Sob o pretexto de revisitarem o rock e a soul dos anos 60 (bem como o prog e o disco dos 70), os Belle and Sebastian oferecem-nos mais um bonito disco, cheio de delicadeza e imaginação melódica.
Quando se pensa em rock, pensa-se em gasolina e testosterona. O seu infame livro de regras foi escrito por bandas malditas como os Stones e os Zeppelin. Mas sempre houve redutos que recusaram essa agressividade (Beach Boys, Donovan, Mamas & Papas, Simon & Garfunkel, R.E.M., Smiths). Os Belle and Sebastian seguiram e aprofundaram esta tradição, tornando-se os campeões indiscutíveis da fragilidade anti-rock. Ao pé do delicado Stuart Murdoch, Morrissey parece um roadie dos AC/DC.

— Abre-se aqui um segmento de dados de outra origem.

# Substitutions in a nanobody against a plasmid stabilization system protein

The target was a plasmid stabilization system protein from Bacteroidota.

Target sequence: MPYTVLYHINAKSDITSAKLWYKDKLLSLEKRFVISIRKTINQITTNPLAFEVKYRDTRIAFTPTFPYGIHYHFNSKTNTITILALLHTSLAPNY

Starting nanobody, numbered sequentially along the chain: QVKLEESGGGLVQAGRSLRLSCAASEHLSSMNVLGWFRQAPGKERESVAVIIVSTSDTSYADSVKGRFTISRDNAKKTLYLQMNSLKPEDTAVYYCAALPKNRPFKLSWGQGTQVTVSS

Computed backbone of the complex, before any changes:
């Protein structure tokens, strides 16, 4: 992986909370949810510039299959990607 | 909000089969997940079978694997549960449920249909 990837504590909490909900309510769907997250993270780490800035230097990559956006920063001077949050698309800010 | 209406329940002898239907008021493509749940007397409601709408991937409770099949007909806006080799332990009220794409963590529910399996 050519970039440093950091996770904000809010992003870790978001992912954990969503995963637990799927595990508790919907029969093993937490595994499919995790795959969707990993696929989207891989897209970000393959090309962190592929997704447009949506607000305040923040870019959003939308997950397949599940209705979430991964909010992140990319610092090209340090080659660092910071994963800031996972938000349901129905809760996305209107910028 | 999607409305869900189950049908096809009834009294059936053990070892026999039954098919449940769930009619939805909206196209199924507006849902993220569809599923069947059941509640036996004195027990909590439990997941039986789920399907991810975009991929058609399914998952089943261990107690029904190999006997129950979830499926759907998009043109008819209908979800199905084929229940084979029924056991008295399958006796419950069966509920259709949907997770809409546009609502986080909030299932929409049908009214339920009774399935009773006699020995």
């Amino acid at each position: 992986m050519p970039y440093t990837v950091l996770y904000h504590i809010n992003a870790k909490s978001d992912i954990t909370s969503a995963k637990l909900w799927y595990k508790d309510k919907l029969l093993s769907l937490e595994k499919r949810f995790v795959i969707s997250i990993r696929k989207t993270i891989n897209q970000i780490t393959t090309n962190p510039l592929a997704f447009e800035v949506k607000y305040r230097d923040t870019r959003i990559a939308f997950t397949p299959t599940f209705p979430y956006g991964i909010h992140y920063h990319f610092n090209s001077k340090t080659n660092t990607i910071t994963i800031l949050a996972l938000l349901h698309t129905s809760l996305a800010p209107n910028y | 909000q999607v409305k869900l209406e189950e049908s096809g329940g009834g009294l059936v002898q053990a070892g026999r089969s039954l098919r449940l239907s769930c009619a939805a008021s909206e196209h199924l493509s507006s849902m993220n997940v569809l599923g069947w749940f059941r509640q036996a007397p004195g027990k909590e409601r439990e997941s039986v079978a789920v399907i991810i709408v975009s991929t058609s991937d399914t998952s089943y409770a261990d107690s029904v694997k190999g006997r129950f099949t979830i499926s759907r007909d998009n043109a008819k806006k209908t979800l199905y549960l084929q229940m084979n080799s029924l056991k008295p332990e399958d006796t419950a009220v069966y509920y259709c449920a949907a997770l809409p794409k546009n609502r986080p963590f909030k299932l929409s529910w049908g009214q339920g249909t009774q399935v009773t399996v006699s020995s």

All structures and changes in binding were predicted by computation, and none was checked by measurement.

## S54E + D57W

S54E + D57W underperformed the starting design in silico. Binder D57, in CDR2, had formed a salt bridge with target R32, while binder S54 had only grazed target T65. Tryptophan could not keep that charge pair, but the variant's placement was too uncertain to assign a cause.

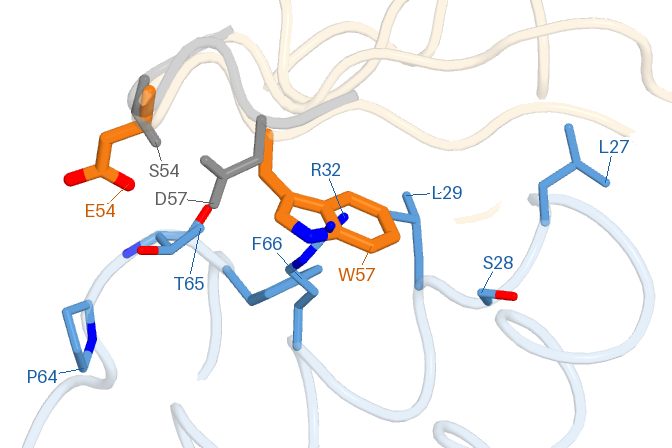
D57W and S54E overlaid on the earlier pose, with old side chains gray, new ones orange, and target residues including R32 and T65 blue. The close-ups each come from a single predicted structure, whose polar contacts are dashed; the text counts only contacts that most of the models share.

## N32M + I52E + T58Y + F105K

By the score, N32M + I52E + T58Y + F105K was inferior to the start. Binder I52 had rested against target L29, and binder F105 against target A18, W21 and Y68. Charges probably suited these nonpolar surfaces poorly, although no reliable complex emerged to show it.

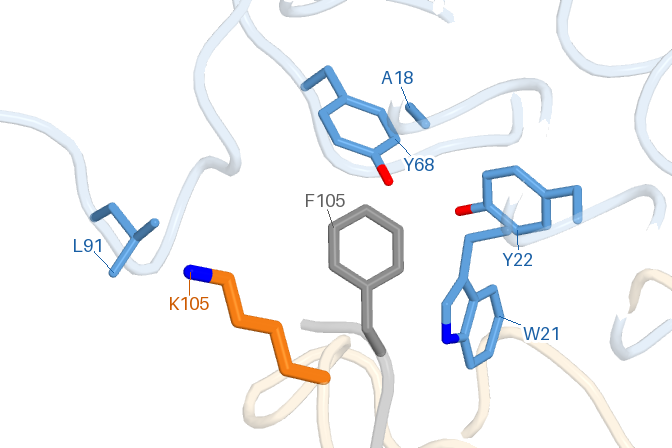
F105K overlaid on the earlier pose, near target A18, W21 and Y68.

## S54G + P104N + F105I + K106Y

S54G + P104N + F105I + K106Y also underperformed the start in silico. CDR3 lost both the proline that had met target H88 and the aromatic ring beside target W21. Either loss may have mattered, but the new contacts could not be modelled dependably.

Por tudo isso, o seu legado é incalculável. Se hoje há graciosidade no indie pop (Shins, Thrills, Kings of Convenience, Sufjan Stevens, Real State, Death Cab for Cutie), há-a porque os BS nos segredaram aos ouvidos que não faz mal seres vulnerável, que não te cai nenhum braço se fores afável, que ninguém te apedreja se não fores tão duro como o Keith Richards.
Na primeira fase da sua carreira, a que vai de Tigermillk (1996) a Storytelling (2002), os BS levaram ao limite esta estética da vulnerabilidade. Estes primeiros discos – caseiros, acústicos, intimistas – são obras-primas da pussy pop (não tendo “pussy” aqui nada de pejorativo; afinal de contas, é coisa lânguida e quentinha).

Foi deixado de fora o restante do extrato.